Seven seriously ill people have been freed from state prisons since 2021 under the compassionate release law, cutting a combined 1,849 days off their sentences and saving the system, by the Department of Corrections’ own estimate, $71,585. But that money remains in departmental coffers, unspent….

The law replaced a 1997 medical release statute under which hardly anyone got released. But the newer law has not had much more success, averaging just over one person a year freed. That makes little sense to prison reformers, who say health care costs soar as the prison population grays while recidivism risks fall as people age….
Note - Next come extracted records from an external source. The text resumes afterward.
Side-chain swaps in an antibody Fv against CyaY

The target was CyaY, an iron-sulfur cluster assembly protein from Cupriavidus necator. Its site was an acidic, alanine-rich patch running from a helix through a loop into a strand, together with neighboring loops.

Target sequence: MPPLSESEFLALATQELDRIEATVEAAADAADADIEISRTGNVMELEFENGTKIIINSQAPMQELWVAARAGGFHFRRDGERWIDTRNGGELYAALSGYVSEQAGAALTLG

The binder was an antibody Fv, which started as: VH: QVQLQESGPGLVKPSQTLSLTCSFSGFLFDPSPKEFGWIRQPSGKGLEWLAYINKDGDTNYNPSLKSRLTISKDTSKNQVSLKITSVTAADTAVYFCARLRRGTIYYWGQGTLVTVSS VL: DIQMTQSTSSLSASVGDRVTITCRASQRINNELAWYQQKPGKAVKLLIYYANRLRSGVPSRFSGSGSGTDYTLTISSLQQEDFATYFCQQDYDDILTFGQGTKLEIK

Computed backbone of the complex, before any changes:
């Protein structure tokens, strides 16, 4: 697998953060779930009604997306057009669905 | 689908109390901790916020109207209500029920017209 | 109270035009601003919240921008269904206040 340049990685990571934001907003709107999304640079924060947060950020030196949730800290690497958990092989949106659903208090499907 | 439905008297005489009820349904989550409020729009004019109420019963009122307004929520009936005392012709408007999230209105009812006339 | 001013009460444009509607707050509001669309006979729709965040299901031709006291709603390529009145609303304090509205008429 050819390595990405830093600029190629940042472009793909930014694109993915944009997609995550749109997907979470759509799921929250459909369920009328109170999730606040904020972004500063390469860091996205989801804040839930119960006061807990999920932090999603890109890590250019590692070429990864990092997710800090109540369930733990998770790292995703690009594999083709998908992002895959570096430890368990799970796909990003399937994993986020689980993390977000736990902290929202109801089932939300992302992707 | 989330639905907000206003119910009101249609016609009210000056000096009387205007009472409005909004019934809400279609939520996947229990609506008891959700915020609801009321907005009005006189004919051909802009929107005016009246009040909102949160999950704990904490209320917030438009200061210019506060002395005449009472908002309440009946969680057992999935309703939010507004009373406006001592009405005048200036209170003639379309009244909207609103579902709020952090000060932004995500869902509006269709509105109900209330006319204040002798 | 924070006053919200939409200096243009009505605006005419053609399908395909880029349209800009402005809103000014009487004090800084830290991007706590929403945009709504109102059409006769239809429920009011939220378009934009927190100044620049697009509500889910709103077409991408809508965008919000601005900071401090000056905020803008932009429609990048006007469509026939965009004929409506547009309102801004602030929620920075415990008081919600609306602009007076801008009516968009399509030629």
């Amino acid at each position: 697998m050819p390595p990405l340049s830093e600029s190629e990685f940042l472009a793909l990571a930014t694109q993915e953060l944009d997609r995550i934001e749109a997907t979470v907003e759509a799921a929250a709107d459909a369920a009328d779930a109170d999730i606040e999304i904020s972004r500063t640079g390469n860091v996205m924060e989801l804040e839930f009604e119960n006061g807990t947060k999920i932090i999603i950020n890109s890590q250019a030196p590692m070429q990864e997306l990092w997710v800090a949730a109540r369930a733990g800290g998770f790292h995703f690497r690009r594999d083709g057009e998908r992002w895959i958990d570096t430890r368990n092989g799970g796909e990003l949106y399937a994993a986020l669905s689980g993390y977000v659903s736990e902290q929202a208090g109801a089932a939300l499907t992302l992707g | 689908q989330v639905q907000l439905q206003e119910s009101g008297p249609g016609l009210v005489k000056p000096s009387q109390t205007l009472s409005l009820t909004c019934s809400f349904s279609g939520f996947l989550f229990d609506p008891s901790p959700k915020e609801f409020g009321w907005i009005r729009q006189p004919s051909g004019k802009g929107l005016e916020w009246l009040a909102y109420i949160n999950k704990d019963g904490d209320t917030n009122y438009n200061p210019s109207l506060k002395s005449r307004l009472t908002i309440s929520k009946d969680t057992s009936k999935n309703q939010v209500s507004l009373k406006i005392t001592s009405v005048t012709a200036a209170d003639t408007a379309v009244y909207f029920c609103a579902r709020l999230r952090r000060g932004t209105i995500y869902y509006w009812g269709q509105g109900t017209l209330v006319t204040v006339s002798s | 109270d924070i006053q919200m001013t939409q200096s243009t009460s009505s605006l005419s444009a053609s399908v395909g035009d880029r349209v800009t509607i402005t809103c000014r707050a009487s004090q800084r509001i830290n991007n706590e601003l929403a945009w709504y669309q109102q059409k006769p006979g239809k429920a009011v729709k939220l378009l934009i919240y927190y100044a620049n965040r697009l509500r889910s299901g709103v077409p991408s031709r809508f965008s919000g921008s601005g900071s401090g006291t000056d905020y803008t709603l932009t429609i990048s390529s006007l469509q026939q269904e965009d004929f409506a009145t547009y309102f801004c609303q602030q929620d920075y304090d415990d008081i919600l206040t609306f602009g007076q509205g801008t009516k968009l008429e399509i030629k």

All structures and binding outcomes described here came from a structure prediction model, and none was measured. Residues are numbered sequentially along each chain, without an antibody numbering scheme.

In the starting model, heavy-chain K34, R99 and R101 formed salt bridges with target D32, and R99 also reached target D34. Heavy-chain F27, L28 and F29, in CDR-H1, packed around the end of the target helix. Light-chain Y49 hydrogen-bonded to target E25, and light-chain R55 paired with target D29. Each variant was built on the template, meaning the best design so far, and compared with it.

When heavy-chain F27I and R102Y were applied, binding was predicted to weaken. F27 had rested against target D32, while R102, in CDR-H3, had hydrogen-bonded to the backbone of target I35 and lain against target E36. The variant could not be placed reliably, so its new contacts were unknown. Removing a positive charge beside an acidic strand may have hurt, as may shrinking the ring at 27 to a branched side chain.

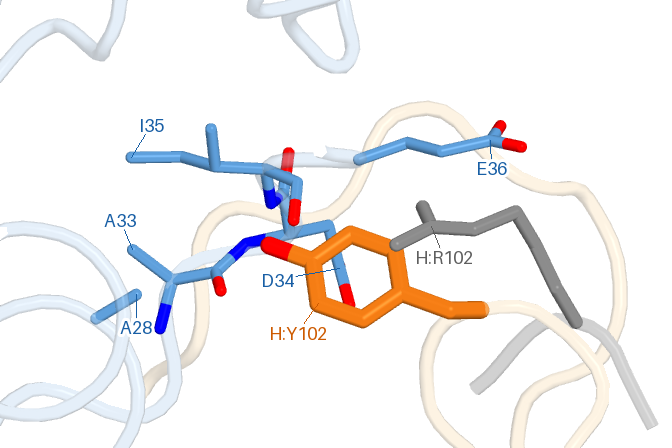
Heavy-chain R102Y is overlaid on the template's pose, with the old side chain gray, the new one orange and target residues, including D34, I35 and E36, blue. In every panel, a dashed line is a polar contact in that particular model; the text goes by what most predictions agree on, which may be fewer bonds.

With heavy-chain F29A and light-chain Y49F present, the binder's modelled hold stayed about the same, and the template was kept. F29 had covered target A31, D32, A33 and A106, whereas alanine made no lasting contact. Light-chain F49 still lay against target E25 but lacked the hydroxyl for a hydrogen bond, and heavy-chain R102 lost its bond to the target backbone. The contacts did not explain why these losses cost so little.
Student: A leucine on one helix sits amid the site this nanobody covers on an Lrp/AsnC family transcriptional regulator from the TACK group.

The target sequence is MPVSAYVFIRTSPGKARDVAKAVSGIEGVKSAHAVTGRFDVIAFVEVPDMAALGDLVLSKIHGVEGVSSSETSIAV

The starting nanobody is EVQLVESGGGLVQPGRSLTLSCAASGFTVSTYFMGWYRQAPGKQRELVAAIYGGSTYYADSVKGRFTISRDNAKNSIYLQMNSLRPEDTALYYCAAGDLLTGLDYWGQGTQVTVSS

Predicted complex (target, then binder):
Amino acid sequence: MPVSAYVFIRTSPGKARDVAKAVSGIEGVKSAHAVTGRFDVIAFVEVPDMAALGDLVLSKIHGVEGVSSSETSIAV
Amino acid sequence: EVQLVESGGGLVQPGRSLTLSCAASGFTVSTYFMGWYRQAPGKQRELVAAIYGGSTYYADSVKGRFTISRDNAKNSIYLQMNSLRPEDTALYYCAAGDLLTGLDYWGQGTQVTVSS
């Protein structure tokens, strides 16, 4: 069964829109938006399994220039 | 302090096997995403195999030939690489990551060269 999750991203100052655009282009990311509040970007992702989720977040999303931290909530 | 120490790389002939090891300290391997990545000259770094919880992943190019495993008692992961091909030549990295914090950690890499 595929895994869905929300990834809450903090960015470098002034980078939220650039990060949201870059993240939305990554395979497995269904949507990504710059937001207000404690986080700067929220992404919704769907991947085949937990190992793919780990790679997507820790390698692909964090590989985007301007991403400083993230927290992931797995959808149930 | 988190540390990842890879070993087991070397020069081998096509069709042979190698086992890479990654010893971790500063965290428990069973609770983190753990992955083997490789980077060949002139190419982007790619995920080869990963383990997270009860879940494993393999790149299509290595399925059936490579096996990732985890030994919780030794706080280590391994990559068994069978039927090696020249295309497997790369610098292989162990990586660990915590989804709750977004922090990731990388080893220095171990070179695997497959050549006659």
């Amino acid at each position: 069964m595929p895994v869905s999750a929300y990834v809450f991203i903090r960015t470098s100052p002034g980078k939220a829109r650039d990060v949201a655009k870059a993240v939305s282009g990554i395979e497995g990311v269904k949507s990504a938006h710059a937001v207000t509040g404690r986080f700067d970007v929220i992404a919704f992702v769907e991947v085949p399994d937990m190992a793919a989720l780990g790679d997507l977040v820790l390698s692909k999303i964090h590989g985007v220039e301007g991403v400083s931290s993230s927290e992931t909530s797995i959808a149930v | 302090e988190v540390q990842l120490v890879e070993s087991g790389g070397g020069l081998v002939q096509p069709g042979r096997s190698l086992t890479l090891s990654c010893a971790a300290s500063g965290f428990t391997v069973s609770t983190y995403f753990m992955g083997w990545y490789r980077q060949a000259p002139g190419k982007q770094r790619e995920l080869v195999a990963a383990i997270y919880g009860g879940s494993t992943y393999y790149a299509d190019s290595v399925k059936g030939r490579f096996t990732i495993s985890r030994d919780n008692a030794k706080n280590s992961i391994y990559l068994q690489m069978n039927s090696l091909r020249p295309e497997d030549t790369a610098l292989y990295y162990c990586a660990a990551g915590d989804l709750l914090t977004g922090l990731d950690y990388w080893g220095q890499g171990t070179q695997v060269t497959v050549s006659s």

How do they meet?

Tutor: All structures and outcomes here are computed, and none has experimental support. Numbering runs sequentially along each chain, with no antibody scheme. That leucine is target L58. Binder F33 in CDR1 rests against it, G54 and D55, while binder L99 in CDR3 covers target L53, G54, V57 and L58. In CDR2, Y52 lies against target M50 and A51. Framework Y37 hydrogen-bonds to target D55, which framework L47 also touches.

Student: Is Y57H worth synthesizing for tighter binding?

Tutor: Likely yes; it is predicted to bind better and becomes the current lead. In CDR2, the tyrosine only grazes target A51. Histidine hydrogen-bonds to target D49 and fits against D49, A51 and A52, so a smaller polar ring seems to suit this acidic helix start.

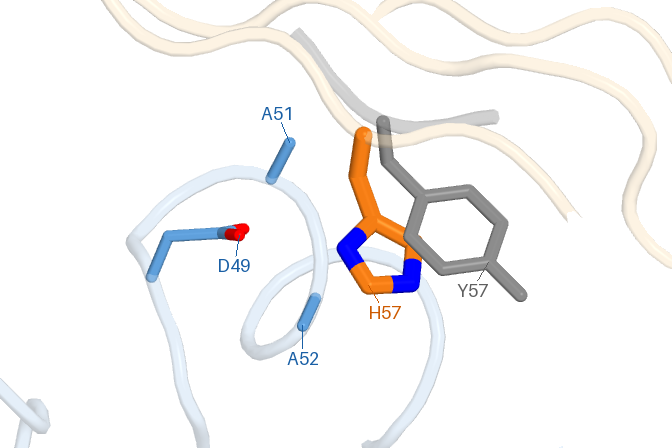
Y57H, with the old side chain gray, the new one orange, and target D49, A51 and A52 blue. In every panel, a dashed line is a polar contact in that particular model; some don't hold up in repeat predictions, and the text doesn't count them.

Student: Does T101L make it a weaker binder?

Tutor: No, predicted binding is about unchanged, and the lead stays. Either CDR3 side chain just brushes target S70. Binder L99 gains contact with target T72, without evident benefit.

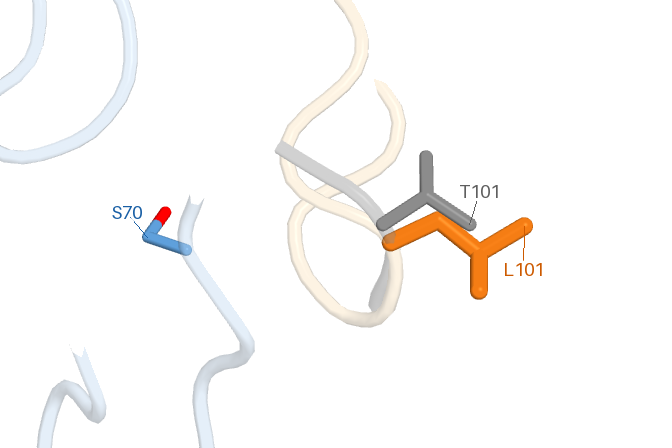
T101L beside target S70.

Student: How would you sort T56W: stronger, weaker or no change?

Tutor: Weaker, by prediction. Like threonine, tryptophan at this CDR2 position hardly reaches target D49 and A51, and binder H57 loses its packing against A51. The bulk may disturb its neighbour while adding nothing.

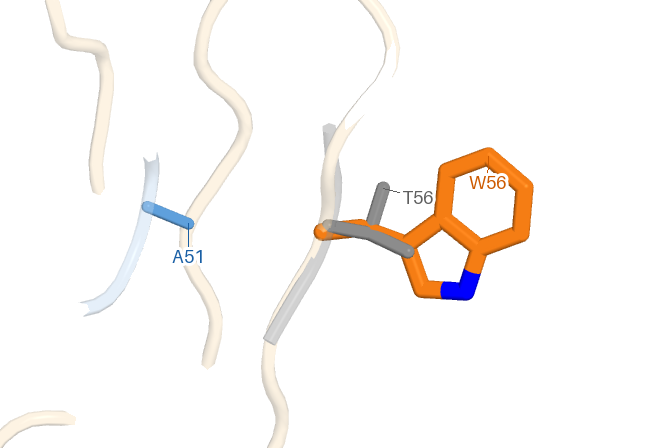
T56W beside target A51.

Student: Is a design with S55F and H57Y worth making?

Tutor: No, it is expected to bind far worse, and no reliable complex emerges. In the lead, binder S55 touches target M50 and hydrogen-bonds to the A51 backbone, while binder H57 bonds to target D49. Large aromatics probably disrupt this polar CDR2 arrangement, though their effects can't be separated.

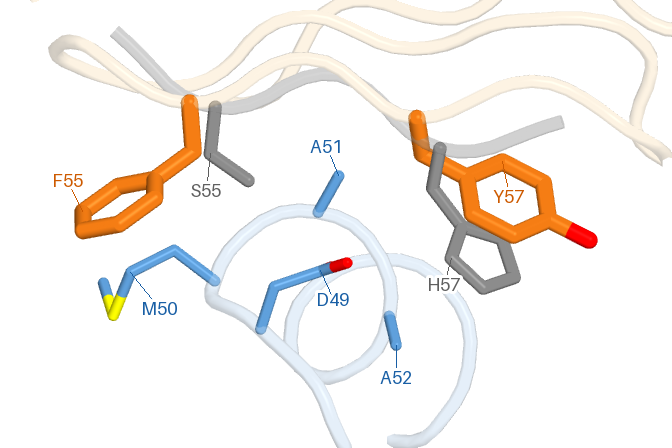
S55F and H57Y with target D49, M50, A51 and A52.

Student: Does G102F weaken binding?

Department officials placed blame on judges, who ultimately decide whether to free the people the department deems eligible. Thirty-six people met eligibility requirements in the past five years, but judges did not approve 26 of them for release (another three await court decisions), according to departmental data.  To be eligible, a person must have a terminal illness or be permanently physically incapacitated by a medical condition they didn’t have when sentenced and that requires 24-hour care….

While New Jersey could save more if more people were freed on compassionate release, it’s tough to quantify exactly how many eligible people remain behind bars or have been rejected as ineligible.  To get compassionate release, incarcerated people must be medically evaluated by prison health care providers and be granted a certificate of eligibility from the department.  Superior Court judges then decide whether to grant their release.

Corrections officials did not respond to the New Jersey Monitor’s questions on how many people have applied for consideration.  The department also denied a public records request for those applications, citing health privacy restrictions.  Peter McAleer, a courts spokesman, said the court system does not track compassionate release cases. Almost 1,100 people now incarcerated in New Jersey state prisons are 60 or older, departmental data shows.